# TASK PROMPT
Pictures within the data are to be left out; everything else must be reproduced exactly.

─── EXERCISE DATA ───

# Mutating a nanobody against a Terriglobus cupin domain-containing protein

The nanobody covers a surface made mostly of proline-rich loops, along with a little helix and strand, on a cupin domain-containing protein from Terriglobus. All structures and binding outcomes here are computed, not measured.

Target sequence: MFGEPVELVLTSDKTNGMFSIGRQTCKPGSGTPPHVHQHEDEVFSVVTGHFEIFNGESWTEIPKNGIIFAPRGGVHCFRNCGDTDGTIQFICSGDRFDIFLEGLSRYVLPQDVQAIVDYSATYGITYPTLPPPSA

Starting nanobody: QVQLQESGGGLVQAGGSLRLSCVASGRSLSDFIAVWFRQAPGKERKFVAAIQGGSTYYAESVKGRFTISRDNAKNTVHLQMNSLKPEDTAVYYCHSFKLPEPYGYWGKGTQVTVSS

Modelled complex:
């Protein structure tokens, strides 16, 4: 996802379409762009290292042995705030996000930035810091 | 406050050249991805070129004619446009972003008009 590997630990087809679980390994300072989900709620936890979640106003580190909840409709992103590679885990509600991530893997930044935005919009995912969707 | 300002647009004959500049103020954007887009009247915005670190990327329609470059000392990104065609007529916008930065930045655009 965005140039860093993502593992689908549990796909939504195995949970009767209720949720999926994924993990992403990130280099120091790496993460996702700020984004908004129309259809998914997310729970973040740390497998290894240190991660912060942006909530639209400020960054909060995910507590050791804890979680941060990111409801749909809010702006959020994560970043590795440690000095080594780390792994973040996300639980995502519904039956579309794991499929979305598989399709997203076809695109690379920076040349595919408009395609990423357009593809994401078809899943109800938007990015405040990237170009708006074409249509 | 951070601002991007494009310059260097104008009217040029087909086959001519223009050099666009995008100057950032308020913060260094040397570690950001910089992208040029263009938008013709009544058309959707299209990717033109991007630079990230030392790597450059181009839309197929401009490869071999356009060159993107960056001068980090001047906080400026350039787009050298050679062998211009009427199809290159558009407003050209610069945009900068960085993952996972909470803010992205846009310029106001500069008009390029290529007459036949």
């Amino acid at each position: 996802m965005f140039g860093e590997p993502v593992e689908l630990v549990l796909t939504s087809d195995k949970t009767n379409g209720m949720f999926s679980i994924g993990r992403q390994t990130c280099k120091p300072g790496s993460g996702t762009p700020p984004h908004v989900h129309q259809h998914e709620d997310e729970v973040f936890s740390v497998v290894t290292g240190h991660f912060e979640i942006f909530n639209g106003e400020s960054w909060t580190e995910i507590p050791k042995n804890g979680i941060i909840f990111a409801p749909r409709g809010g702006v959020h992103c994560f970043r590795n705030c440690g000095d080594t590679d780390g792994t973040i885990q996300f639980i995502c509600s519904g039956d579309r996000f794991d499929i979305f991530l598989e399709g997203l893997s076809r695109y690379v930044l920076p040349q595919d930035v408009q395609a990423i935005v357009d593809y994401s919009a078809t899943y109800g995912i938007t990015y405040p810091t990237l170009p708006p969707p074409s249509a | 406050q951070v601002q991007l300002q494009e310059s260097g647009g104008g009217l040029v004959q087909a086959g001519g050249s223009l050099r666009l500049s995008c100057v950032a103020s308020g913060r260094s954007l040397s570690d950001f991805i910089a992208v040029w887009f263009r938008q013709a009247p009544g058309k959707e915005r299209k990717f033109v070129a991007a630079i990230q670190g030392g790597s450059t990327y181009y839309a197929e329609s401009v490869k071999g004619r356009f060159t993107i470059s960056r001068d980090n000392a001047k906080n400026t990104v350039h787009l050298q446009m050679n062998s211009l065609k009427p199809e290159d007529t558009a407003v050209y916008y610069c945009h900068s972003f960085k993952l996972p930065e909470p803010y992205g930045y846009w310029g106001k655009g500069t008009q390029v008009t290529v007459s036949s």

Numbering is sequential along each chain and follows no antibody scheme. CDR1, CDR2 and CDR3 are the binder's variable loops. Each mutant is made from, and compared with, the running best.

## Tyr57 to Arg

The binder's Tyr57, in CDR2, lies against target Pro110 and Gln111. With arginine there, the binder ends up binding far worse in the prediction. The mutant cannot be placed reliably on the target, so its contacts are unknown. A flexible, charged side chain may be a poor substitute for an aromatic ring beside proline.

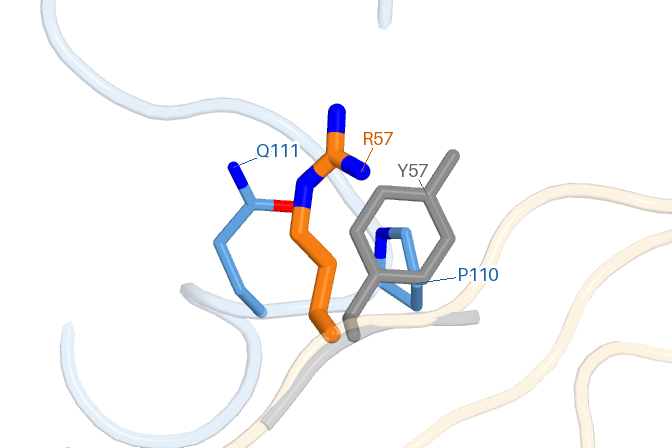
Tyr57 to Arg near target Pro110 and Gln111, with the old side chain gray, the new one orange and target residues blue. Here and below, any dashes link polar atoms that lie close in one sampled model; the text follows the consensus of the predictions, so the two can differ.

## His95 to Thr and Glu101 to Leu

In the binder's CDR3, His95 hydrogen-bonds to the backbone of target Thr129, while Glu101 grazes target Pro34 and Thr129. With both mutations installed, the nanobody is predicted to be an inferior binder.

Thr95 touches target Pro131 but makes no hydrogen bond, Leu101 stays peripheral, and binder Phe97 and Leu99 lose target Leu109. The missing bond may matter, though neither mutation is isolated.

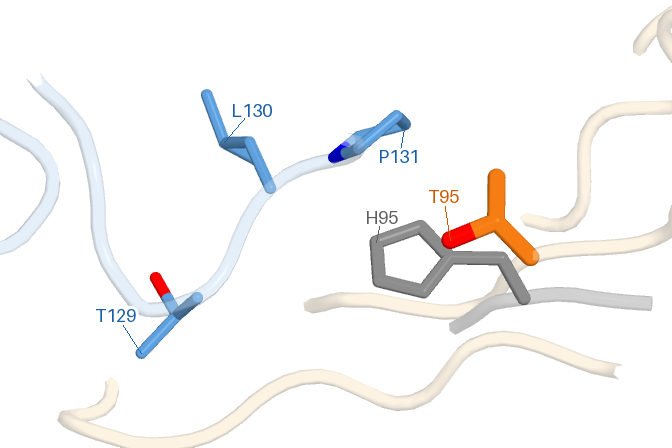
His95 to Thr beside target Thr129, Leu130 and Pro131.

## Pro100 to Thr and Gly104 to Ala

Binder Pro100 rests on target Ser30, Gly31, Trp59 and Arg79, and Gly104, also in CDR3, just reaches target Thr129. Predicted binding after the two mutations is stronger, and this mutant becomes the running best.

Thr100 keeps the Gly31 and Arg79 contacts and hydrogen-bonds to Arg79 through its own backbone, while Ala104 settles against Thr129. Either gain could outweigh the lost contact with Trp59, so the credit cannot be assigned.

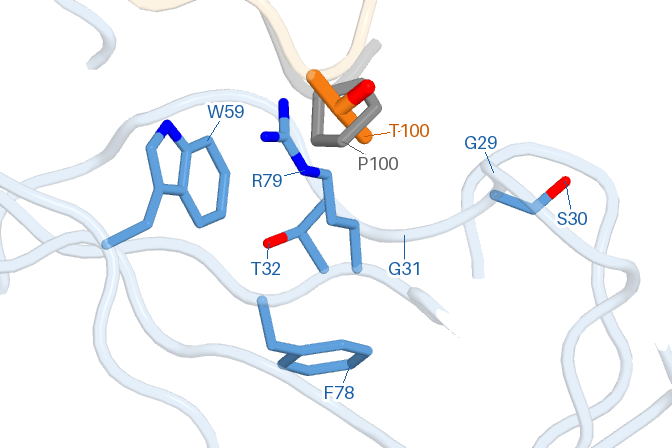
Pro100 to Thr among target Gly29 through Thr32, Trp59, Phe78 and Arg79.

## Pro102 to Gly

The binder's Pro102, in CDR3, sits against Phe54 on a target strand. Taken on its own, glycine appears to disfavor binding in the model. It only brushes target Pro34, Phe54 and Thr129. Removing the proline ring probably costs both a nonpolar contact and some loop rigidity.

───

# TASK RESULT
# Mutating a nanobody against a Terriglobus cupin domain-containing protein

The nanobody covers a surface made mostly of proline-rich loops, along with a little helix and strand, on a cupin domain-containing protein from Terriglobus. All structures and binding outcomes here are computed, not measured.

Target sequence: MFGEPVELVLTSDKTNGMFSIGRQTCKPGSGTPPHVHQHEDEVFSVVTGHFEIFNGESWTEIPKNGIIFAPRGGVHCFRNCGDTDGTIQFICSGDRFDIFLEGLSRYVLPQDVQAIVDYSATYGITYPTLPPPSA

Starting nanobody: QVQLQESGGGLVQAGGSLRLSCVASGRSLSDFIAVWFRQAPGKERKFVAAIQGGSTYYAESVKGRFTISRDNAKNTVHLQMNSLKPEDTAVYYCHSFKLPEPYGYWGKGTQVTVSS

Modelled complex:
């Protein structure tokens, strides 16, 4: 996802379409762009290292042995705030996000930035810091 | 406050050249991805070129004619446009972003008009 590997630990087809679980390994300072989900709620936890979640106003580190909840409709992103590679885990509600991530893997930044935005919009995912969707 | 300002647009004959500049103020954007887009009247915005670190990327329609470059000392990104065609007529916008930065930045655009 965005140039860093993502593992689908549990796909939504195995949970009767209720949720999926994924993990992403990130280099120091790496993460996702700020984004908004129309259809998914997310729970973040740390497998290894240190991660912060942006909530639209400020960054909060995910507590050791804890979680941060990111409801749909809010702006959020994560970043590795440690000095080594780390792994973040996300639980995502519904039956579309794991499929979305598989399709997203076809695109690379920076040349595919408009395609990423357009593809994401078809899943109800938007990015405040990237170009708006074409249509 | 951070601002991007494009310059260097104008009217040029087909086959001519223009050099666009995008100057950032308020913060260094040397570690950001910089992208040029263009938008013709009544058309959707299209990717033109991007630079990230030392790597450059181009839309197929401009490869071999356009060159993107960056001068980090001047906080400026350039787009050298050679062998211009009427199809290159558009407003050209610069945009900068960085993952996972909470803010992205846009310029106001500069008009390029290529007459036949």
């Amino acid at each position: 996802m965005f140039g860093e590997p993502v593992e689908l630990v549990l796909t939504s087809d195995k949970t009767n379409g209720m949720f999926s679980i994924g993990r992403q390994t990130c280099k120091p300072g790496s993460g996702t762009p700020p984004h908004v989900h129309q259809h998914e709620d997310e729970v973040f936890s740390v497998v290894t290292g240190h991660f912060e979640i942006f909530n639209g106003e400020s960054w909060t580190e995910i507590p050791k042995n804890g979680i941060i909840f990111a409801p749909r409709g809010g702006v959020h992103c994560f970043r590795n705030c440690g000095d080594t590679d780390g792994t973040i885990q996300f639980i995502c509600s519904g039956d579309r996000f794991d499929i979305f991530l598989e399709g997203l893997s076809r695109y690379v930044l920076p040349q595919d930035v408009q395609a990423i935005v357009d593809y994401s919009a078809t899943y109800g995912i938007t990015y405040p810091t990237l170009p708006p969707p074409s249509a | 406050q951070v601002q991007l300002q494009e310059s260097g647009g104008g009217l040029v004959q087909a086959g001519g050249s223009l050099r666009l500049s995008c100057v950032a103020s308020g913060r260094s954007l040397s570690d950001f991805i910089a992208v040029w887009f263009r938008q013709a009247p009544g058309k959707e915005r299209k990717f033109v070129a991007a630079i990230q670190g030392g790597s450059t990327y181009y839309a197929e329609s401009v490869k071999g004619r356009f060159t993107i470059s960056r001068d980090n000392a001047k906080n400026t990104v350039h787009l050298q446009m050679n062998s211009l065609k009427p199809e290159d007529t558009a407003v050209y916008y610069c945009h900068s972003f960085k993952l996972p930065e909470p803010y992205g930045y846009w310029g106001k655009g500069t008009q390029v008009t290529v007459s036949s």

Numbering is sequential along each chain and follows no antibody scheme. CDR1, CDR2 and CDR3 are the binder's variable loops. Each mutant is made from, and compared with, the running best.

## Tyr57 to Arg

The binder's Tyr57, in CDR2, lies against target Pro110 and Gln111. With arginine there, the binder ends up binding far worse in the prediction. The mutant cannot be placed reliably on the target, so its contacts are unknown. A flexible, charged side chain may be a poor substitute for an aromatic ring beside proline.

Tyr57 to Arg near target Pro110 and Gln111, with the old side chain gray, the new one orange and target residues blue. Here and below, any dashes link polar atoms that lie close in one sampled model; the text follows the consensus of the predictions, so the two can differ.

## His95 to Thr and Glu101 to Leu

In the binder's CDR3, His95 hydrogen-bonds to the backbone of target Thr129, while Glu101 grazes target Pro34 and Thr129. With both mutations installed, the nanobody is predicted to be an inferior binder.

Thr95 touches target Pro131 but makes no hydrogen bond, Leu101 stays peripheral, and binder Phe97 and Leu99 lose target Leu109. The missing bond may matter, though neither mutation is isolated.

His95 to Thr beside target Thr129, Leu130 and Pro131.

## Pro100 to Thr and Gly104 to Ala

Binder Pro100 rests on target Ser30, Gly31, Trp59 and Arg79, and Gly104, also in CDR3, just reaches target Thr129. Predicted binding after the two mutations is stronger, and this mutant becomes the running best.

Thr100 keeps the Gly31 and Arg79 contacts and hydrogen-bonds to Arg79 through its own backbone, while Ala104 settles against Thr129. Either gain could outweigh the lost contact with Trp59, so the credit cannot be assigned.

Pro100 to Thr among target Gly29 through Thr32, Trp59, Phe78 and Arg79.

## Pro102 to Gly

The binder's Pro102, in CDR3, sits against Phe54 on a target strand. Taken on its own, glycine appears to disfavor binding in the model. It only brushes target Pro34, Phe54 and Thr129. Removing the proline ring probably costs both a nonpolar contact and some loop rigidity.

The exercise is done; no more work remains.